### Brief
Search the records for the string "What" and return each line that has it.

*** Excerpted records ***

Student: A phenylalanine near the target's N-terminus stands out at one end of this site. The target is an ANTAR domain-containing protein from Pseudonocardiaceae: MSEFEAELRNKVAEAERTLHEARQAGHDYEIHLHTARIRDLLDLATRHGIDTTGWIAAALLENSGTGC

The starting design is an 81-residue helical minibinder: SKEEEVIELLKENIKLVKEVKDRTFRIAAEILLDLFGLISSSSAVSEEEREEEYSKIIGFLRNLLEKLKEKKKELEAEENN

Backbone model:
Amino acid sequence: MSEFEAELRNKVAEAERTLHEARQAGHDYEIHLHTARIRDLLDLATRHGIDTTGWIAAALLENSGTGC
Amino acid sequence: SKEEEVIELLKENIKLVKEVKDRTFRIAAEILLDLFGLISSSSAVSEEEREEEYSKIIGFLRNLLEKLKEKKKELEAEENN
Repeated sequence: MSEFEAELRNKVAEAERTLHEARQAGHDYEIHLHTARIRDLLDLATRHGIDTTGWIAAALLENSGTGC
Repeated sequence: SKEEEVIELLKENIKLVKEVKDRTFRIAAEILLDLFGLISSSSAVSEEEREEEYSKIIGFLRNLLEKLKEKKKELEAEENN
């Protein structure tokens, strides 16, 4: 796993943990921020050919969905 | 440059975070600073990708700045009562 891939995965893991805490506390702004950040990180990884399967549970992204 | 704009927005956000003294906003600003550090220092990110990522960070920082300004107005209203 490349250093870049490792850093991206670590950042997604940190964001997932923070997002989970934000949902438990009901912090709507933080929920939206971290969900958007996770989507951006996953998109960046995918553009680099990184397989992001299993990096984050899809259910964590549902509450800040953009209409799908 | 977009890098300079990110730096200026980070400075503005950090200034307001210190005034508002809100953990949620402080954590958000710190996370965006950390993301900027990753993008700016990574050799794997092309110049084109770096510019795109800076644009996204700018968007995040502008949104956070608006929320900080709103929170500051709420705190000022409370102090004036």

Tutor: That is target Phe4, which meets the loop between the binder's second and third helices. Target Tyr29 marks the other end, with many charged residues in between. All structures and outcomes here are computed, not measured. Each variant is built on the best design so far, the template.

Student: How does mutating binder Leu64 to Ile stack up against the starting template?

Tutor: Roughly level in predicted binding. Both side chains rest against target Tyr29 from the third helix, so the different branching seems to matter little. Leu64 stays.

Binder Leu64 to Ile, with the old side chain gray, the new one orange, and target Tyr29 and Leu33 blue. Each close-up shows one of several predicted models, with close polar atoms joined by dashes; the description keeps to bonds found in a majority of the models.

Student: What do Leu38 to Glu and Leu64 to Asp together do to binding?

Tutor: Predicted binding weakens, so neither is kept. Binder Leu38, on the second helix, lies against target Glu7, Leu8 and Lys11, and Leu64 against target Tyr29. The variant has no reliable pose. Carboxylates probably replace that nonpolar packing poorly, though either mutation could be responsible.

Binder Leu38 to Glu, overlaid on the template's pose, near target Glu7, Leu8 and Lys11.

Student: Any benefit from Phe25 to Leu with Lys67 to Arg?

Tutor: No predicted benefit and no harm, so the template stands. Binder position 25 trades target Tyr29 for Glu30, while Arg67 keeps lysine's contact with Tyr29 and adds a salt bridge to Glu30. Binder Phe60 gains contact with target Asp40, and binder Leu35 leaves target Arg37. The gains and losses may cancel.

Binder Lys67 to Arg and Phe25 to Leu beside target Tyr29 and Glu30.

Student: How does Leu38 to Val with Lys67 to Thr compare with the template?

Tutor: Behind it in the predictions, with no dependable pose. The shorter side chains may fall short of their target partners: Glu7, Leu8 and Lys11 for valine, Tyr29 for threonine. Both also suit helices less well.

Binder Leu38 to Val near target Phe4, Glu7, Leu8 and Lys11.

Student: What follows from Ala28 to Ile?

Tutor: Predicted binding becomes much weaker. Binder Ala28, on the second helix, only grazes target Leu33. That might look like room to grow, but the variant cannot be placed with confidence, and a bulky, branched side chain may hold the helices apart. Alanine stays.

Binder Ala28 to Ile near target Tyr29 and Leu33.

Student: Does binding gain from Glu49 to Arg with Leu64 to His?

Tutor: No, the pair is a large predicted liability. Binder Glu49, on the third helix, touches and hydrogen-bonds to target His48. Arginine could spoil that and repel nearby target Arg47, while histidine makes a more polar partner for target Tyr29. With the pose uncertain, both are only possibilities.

*** End of Excerpted records ***
*** Excerpted records ***

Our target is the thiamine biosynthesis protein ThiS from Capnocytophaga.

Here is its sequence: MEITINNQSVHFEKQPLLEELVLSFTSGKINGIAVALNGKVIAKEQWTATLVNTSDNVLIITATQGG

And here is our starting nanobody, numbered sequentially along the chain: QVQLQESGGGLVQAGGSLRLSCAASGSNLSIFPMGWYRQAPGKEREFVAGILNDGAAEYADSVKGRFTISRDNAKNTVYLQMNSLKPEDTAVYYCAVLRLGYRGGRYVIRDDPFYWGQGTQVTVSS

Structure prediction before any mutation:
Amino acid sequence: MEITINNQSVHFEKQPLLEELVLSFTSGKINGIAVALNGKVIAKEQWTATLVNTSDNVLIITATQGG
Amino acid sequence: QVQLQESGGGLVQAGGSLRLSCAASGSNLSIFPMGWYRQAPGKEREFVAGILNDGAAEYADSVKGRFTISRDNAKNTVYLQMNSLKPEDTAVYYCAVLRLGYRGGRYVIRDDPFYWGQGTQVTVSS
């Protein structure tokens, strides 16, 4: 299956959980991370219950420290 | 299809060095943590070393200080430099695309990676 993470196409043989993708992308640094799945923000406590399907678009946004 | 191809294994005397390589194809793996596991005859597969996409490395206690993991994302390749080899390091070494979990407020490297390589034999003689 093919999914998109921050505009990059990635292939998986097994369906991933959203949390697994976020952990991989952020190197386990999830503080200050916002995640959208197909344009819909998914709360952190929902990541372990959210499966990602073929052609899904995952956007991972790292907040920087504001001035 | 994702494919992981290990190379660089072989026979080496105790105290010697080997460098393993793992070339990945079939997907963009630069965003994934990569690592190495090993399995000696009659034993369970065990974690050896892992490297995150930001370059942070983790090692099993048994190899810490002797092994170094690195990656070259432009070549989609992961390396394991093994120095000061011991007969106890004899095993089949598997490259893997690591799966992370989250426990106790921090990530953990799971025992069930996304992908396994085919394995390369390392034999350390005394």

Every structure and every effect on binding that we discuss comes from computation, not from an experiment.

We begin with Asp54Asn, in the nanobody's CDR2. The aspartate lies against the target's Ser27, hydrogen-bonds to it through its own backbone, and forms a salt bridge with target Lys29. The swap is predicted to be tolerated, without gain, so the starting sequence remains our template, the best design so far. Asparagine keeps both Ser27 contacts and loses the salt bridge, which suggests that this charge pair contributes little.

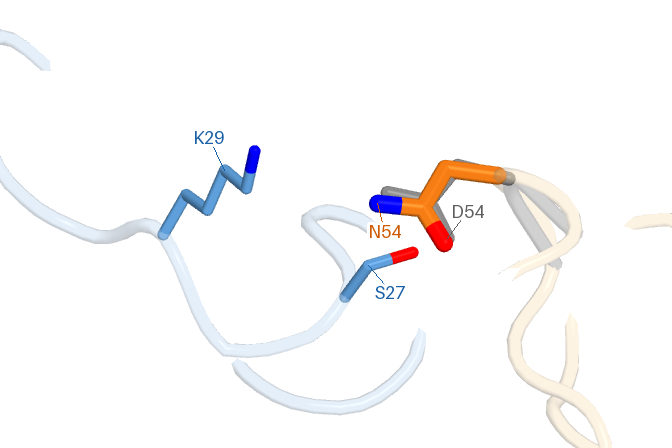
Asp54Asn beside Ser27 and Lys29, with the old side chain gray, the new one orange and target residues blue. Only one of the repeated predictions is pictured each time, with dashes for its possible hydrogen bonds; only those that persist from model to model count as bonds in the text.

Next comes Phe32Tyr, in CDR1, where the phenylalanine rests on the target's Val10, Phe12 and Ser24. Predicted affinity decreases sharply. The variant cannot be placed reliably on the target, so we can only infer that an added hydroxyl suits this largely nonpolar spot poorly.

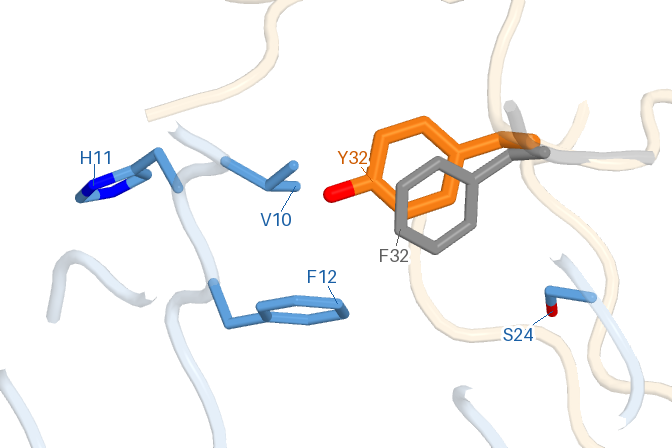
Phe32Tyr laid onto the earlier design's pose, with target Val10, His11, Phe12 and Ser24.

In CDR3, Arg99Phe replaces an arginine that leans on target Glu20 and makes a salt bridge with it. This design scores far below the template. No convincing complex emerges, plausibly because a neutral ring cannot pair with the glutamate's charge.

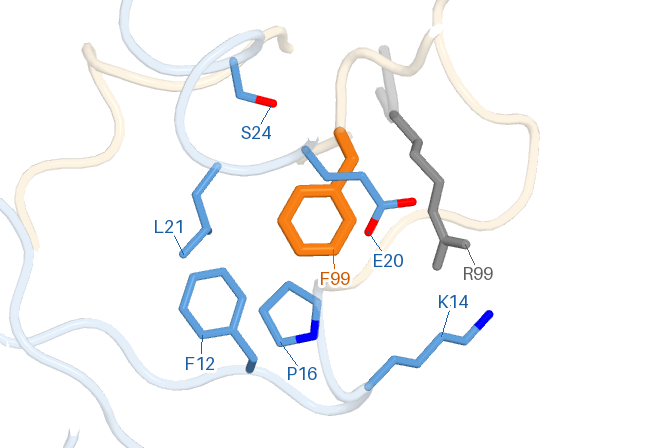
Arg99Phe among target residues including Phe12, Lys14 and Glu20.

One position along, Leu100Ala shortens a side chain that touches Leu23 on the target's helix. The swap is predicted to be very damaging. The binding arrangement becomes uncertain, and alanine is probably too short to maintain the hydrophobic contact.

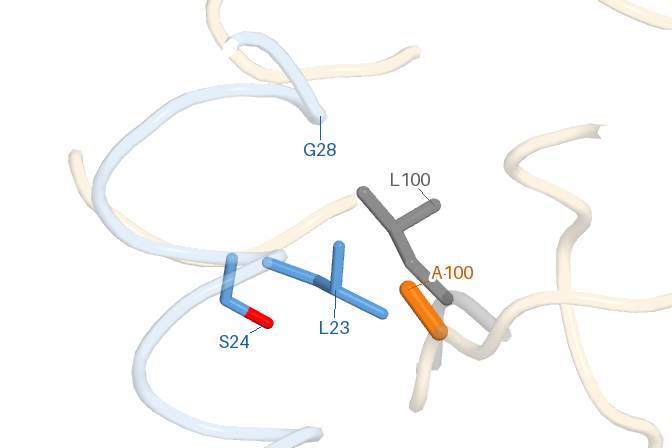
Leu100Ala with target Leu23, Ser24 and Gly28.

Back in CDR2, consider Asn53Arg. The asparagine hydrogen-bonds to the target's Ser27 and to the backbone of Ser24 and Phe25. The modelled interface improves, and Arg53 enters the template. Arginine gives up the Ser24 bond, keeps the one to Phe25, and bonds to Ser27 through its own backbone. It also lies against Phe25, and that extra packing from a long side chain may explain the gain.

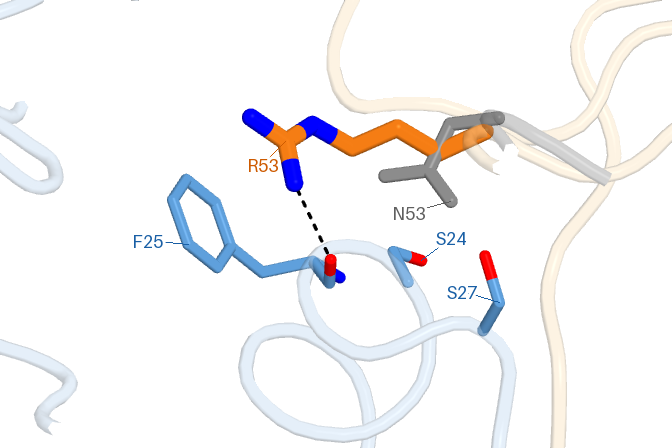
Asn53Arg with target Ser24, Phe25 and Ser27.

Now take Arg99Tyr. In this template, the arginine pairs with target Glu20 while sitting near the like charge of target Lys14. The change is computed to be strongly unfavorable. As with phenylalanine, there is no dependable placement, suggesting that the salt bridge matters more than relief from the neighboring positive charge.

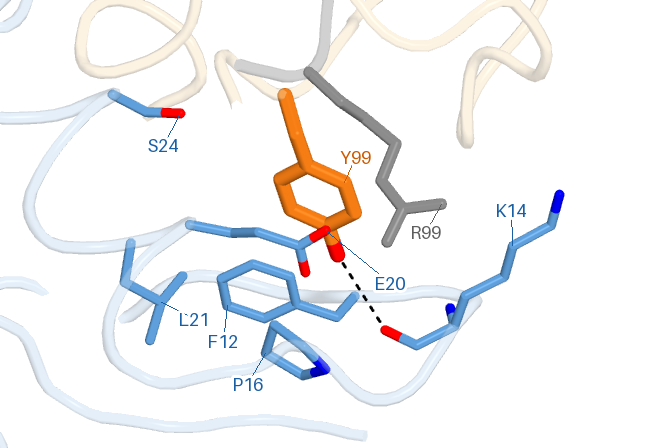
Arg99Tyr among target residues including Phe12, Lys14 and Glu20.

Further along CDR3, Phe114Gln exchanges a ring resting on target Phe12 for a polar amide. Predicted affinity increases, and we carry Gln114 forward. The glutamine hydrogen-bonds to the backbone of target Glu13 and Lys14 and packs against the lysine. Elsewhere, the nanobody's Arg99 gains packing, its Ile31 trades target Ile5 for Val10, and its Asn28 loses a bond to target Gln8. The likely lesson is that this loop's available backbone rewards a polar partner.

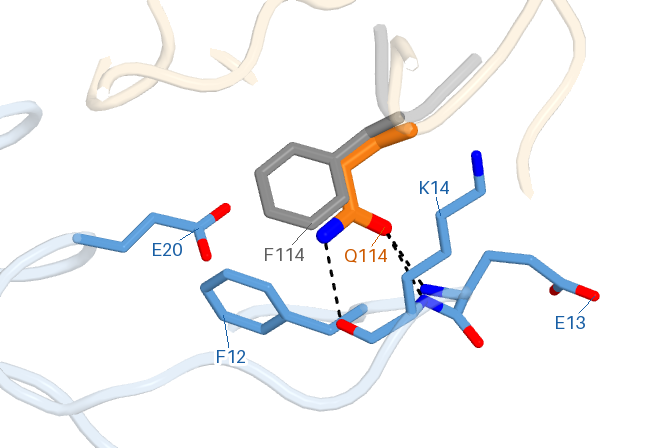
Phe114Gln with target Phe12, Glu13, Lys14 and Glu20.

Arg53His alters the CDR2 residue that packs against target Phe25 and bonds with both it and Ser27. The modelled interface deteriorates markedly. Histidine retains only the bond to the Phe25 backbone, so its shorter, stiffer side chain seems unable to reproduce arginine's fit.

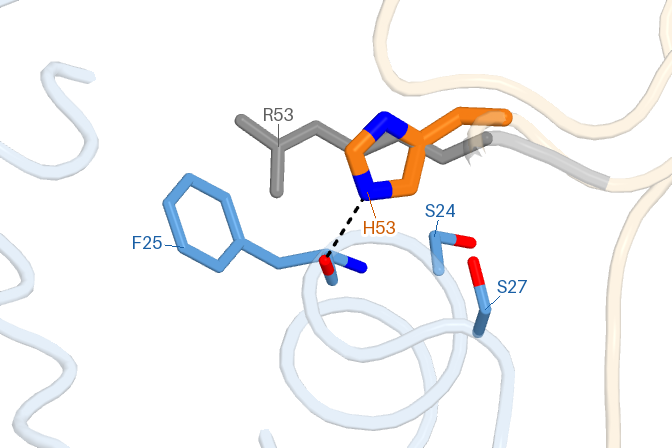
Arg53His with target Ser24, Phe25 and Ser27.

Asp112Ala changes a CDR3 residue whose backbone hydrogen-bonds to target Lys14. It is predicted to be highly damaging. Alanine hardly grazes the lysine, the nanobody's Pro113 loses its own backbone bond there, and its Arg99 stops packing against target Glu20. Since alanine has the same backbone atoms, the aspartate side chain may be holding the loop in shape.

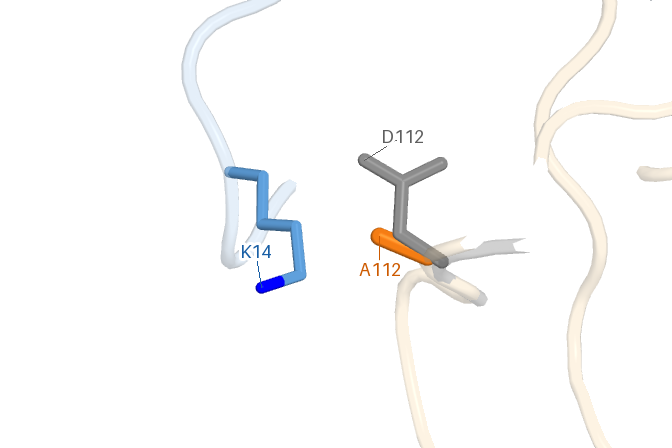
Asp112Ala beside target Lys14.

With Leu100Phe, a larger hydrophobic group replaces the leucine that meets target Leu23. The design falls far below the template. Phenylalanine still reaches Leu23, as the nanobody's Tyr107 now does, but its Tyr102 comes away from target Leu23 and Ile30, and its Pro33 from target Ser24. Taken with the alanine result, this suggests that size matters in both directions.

*** End of Excerpted records ***

### Task solution
Student: What do Leu38 to Glu and Leu64 to Asp together do to binding?
Student: What follows from Ala28 to Ile?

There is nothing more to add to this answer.